__Exercise requirements__: Return the lines of the data below in which the string "sequentially" occurs.

[Data entries]
· · · · · · ·
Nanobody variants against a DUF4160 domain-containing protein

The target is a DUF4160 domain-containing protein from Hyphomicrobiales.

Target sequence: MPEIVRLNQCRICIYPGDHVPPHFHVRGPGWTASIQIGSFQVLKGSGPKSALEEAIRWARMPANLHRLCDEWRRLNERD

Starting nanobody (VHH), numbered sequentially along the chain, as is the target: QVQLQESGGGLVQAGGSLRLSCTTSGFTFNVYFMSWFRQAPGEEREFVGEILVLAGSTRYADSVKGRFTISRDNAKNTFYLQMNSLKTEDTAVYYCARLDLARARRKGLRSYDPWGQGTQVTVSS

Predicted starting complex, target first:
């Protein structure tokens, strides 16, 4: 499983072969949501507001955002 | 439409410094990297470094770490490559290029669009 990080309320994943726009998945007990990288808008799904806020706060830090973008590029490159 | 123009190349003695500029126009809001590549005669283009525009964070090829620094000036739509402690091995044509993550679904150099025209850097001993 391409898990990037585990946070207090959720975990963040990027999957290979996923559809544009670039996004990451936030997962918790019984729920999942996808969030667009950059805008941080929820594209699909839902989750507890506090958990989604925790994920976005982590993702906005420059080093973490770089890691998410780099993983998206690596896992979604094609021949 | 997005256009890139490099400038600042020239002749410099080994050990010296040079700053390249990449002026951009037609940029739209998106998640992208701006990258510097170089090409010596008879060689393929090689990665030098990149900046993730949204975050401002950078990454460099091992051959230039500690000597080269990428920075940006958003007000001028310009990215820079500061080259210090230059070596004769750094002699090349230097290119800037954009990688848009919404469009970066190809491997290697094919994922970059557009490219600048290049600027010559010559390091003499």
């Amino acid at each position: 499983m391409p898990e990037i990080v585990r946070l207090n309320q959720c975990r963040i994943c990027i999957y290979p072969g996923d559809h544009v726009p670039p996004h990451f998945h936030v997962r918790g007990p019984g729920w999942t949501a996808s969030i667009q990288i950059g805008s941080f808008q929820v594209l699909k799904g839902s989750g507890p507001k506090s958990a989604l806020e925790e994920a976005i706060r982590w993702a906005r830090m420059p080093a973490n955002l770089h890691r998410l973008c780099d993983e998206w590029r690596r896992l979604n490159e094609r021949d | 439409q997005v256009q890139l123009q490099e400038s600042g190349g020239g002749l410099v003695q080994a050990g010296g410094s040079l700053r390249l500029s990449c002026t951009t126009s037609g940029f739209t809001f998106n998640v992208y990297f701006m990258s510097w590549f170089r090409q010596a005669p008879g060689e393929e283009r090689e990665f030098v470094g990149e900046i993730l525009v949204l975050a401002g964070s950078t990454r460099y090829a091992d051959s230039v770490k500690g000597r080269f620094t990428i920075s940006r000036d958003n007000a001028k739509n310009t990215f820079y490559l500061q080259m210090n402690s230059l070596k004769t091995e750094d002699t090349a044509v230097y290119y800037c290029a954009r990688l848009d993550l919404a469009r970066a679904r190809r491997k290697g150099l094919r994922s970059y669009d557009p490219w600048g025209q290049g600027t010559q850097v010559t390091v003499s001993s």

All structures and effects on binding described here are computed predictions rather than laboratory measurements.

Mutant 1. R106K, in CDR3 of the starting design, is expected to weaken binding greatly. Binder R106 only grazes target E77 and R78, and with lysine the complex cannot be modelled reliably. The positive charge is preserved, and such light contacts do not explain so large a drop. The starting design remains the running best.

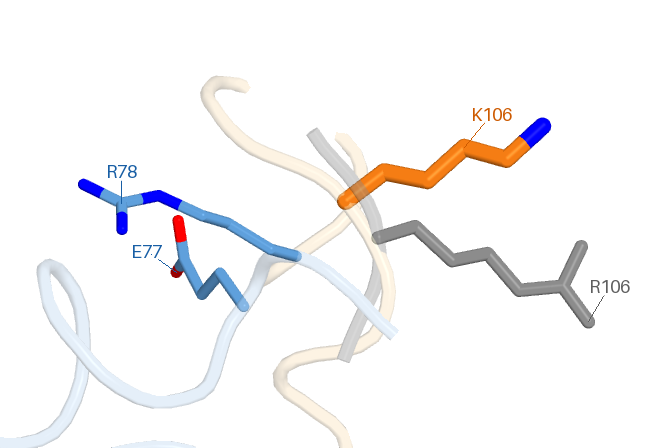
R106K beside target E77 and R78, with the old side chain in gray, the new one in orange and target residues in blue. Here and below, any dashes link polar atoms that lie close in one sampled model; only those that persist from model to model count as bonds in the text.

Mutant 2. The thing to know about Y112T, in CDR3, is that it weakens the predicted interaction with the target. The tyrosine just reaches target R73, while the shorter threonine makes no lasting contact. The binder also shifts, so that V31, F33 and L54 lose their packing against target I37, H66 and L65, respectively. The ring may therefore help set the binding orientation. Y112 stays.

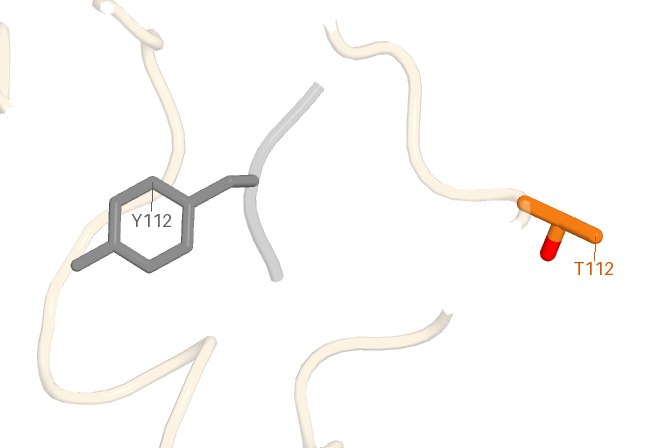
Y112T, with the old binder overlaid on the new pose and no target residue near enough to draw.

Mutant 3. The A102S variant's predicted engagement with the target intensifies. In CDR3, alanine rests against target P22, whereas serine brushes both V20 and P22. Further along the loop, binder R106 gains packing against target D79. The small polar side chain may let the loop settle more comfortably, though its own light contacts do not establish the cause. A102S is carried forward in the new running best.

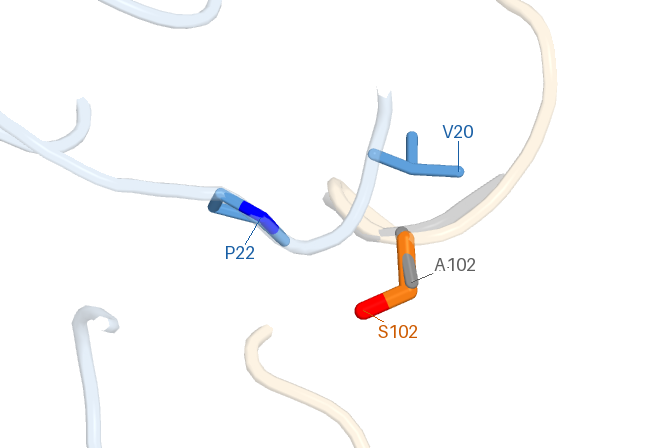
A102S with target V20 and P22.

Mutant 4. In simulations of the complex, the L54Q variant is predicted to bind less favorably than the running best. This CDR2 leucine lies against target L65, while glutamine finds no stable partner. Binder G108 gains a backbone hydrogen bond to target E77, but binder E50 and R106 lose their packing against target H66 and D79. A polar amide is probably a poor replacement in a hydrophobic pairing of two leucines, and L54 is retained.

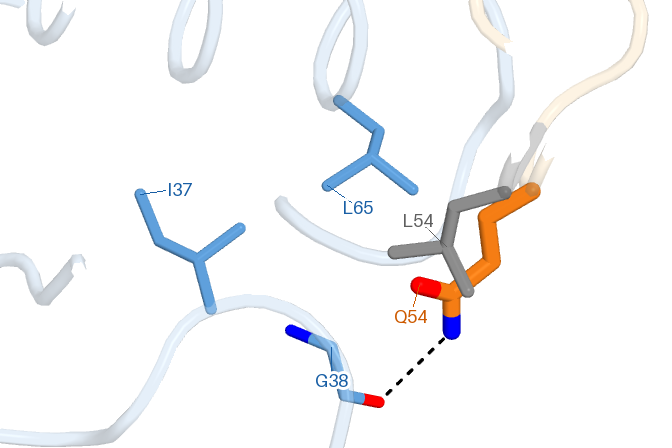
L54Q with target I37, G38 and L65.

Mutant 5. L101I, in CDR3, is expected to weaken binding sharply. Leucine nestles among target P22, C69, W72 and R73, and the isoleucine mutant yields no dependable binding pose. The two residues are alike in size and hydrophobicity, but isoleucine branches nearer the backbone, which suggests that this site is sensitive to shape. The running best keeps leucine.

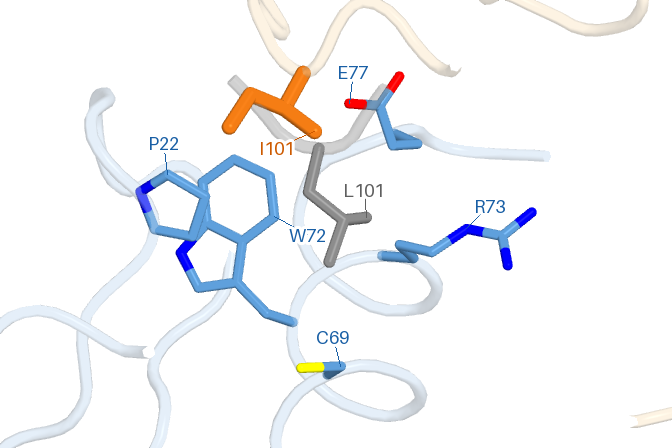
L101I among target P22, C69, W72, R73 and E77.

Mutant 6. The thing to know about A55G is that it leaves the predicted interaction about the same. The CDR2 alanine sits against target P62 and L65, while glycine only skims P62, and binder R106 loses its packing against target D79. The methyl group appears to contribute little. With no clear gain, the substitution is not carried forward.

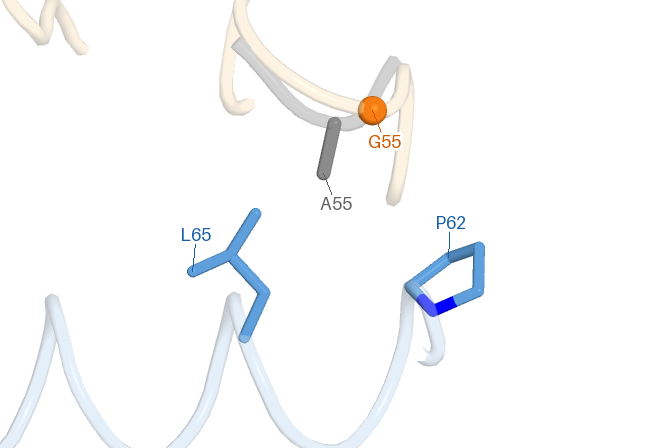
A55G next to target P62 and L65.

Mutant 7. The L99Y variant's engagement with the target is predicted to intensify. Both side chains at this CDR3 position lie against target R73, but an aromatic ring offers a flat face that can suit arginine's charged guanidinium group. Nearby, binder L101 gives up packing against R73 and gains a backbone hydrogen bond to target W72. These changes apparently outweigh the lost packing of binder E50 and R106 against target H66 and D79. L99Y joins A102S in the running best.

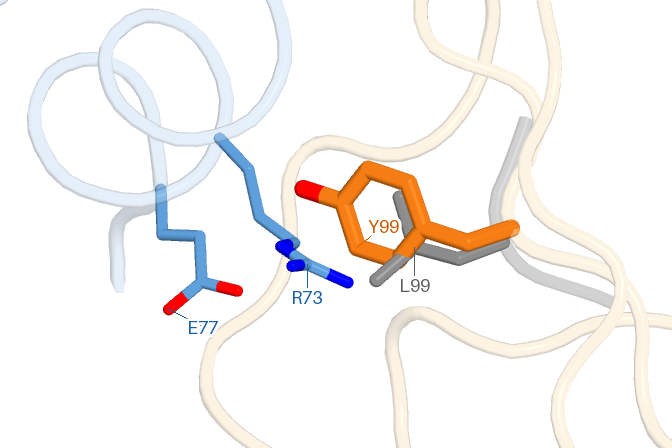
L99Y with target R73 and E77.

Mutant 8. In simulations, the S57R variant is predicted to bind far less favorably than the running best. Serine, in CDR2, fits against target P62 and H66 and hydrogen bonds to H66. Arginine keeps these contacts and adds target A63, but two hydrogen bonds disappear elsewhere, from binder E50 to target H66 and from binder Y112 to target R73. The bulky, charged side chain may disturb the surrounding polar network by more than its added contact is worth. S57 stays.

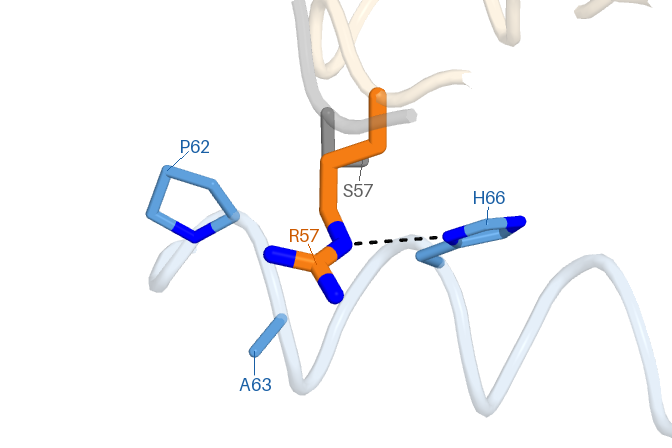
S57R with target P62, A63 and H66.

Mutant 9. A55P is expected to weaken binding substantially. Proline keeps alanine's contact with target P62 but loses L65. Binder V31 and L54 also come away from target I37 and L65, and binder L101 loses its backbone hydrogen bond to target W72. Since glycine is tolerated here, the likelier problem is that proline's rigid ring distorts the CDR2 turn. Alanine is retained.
· · · · · · ·
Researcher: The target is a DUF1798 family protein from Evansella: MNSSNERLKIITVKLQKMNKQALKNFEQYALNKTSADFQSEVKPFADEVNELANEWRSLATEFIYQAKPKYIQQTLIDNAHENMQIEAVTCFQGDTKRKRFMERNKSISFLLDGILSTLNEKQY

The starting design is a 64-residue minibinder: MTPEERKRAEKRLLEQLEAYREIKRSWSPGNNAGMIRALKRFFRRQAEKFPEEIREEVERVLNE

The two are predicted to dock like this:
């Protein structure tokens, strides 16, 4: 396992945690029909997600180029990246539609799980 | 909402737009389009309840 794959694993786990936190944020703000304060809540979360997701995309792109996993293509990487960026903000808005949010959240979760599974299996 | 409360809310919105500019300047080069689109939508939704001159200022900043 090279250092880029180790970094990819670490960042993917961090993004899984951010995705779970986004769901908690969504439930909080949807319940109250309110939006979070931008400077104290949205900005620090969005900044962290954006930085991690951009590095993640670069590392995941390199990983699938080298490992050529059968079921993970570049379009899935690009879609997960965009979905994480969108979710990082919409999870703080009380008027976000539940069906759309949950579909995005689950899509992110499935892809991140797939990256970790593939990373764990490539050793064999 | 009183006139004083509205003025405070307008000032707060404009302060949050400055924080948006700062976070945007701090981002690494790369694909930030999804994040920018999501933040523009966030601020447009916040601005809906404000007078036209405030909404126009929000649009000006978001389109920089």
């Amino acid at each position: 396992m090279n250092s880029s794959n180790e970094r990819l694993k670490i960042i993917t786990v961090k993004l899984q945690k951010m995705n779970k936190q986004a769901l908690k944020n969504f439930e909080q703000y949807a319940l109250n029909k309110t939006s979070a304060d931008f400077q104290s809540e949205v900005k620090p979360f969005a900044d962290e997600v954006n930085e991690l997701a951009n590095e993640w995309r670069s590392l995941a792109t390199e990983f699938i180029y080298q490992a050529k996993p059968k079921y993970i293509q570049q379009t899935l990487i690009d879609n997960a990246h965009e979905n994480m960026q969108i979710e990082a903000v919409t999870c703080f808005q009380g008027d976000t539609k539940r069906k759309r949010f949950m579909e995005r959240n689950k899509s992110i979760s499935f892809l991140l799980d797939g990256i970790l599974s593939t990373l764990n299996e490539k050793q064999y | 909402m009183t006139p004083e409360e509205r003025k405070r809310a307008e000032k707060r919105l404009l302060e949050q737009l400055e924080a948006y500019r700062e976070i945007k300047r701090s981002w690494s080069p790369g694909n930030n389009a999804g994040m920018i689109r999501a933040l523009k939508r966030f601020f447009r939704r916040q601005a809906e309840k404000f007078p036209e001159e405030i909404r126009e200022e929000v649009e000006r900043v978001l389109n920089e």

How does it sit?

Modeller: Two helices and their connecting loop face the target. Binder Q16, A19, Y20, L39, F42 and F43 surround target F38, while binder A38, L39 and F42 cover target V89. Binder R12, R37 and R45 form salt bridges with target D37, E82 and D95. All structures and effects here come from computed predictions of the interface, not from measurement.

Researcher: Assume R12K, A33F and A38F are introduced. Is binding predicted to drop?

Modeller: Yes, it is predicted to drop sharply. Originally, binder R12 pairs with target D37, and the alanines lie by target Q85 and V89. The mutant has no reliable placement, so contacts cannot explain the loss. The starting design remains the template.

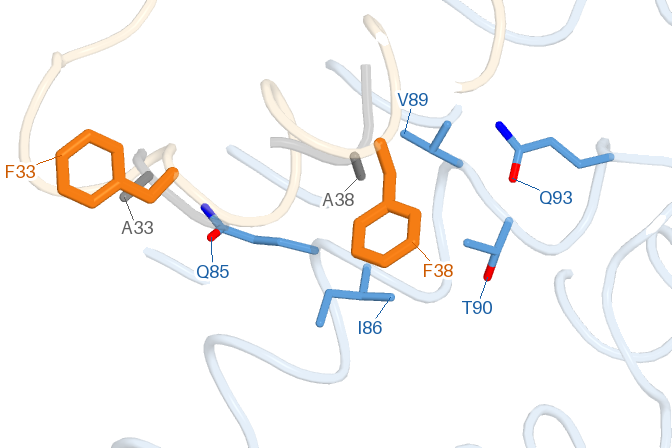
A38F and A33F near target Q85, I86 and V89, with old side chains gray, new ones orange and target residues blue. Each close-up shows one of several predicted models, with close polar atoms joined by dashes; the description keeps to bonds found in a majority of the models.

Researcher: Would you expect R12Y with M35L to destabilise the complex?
· · · · · · ·
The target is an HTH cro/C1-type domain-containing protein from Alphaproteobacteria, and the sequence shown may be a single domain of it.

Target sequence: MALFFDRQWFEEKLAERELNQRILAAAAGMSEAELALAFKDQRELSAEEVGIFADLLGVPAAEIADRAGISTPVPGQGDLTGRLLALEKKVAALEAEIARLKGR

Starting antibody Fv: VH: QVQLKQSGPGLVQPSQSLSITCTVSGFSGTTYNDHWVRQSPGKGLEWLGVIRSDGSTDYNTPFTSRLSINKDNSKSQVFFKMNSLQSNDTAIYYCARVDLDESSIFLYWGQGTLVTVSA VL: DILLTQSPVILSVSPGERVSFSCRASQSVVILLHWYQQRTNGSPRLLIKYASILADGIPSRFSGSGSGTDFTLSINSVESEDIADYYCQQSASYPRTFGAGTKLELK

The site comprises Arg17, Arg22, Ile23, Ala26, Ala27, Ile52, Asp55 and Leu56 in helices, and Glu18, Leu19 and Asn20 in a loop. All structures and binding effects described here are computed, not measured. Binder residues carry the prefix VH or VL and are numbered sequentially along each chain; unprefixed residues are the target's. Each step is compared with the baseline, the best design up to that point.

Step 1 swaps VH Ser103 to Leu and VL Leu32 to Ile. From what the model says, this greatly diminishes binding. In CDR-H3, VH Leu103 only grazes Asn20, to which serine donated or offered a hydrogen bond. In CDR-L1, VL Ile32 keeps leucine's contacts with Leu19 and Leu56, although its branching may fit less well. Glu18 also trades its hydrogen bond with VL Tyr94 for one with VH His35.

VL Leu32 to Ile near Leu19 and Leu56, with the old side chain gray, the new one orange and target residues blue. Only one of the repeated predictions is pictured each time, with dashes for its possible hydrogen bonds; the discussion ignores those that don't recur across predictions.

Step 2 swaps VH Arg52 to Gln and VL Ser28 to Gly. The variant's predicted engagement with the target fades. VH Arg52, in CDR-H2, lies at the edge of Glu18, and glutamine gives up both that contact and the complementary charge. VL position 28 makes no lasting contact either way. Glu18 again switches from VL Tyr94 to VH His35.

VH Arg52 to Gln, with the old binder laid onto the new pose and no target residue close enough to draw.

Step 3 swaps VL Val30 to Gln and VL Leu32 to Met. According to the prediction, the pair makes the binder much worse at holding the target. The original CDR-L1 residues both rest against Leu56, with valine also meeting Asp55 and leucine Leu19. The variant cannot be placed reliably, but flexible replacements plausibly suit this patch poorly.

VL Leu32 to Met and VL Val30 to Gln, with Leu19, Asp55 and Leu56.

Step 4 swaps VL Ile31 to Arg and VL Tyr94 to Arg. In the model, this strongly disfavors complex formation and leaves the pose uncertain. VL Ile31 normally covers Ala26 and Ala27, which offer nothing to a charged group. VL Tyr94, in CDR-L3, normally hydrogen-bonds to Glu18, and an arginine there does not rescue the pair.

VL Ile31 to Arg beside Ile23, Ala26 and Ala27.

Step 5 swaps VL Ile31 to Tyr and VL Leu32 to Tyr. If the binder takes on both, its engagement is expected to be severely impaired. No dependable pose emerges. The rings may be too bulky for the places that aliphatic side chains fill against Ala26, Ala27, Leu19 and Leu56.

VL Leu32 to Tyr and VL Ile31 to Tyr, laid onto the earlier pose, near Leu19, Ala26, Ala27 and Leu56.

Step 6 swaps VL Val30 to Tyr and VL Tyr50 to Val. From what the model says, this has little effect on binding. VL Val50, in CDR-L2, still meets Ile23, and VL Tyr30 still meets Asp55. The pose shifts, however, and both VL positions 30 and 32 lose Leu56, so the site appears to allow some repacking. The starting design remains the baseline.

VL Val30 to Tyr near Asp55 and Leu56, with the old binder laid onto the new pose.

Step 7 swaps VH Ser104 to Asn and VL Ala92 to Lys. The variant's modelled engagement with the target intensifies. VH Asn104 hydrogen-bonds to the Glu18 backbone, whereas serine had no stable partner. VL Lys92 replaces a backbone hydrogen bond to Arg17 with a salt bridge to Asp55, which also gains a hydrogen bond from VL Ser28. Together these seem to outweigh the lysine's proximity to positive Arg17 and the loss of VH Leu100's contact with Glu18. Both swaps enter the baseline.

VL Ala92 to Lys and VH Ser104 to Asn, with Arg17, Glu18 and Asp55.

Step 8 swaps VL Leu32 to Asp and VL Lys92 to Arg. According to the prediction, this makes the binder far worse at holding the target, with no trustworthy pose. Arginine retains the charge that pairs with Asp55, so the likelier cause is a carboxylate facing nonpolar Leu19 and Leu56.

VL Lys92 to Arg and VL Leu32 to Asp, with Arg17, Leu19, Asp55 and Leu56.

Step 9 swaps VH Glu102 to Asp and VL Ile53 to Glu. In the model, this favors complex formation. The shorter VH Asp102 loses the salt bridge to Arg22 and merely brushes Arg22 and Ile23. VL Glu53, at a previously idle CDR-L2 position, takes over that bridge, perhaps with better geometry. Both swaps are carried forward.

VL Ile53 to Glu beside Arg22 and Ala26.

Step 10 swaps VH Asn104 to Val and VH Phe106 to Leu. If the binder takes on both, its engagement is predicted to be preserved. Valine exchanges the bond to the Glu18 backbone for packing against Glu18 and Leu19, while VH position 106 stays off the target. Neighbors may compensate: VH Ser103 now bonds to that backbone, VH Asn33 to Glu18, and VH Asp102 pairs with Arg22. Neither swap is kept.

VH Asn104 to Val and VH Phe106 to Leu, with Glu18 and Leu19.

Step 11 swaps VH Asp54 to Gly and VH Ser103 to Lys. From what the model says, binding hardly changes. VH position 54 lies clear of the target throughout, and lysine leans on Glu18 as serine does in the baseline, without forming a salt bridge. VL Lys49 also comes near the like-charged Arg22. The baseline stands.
· · · · · · ·
__Result for this exercise__:
Starting nanobody (VHH), numbered sequentially along the chain, as is the target: QVQLQESGGGLVQAGGSLRLSCTTSGFTFNVYFMSWFRQAPGEEREFVGEILVLAGSTRYADSVKGRFTISRDNAKNTFYLQMNSLKTEDTAVYYCARLDLARARRKGLRSYDPWGQGTQVTVSS
The site comprises Arg17, Arg22, Ile23, Ala26, Ala27, Ile52, Asp55 and Leu56 in helices, and Glu18, Leu19 and Asn20 in a loop. All structures and binding effects described here are computed, not measured. Binder residues carry the prefix VH or VL and are numbered sequentially along each chain; unprefixed residues are the target's. Each step is compared with the baseline, the best design up to that point.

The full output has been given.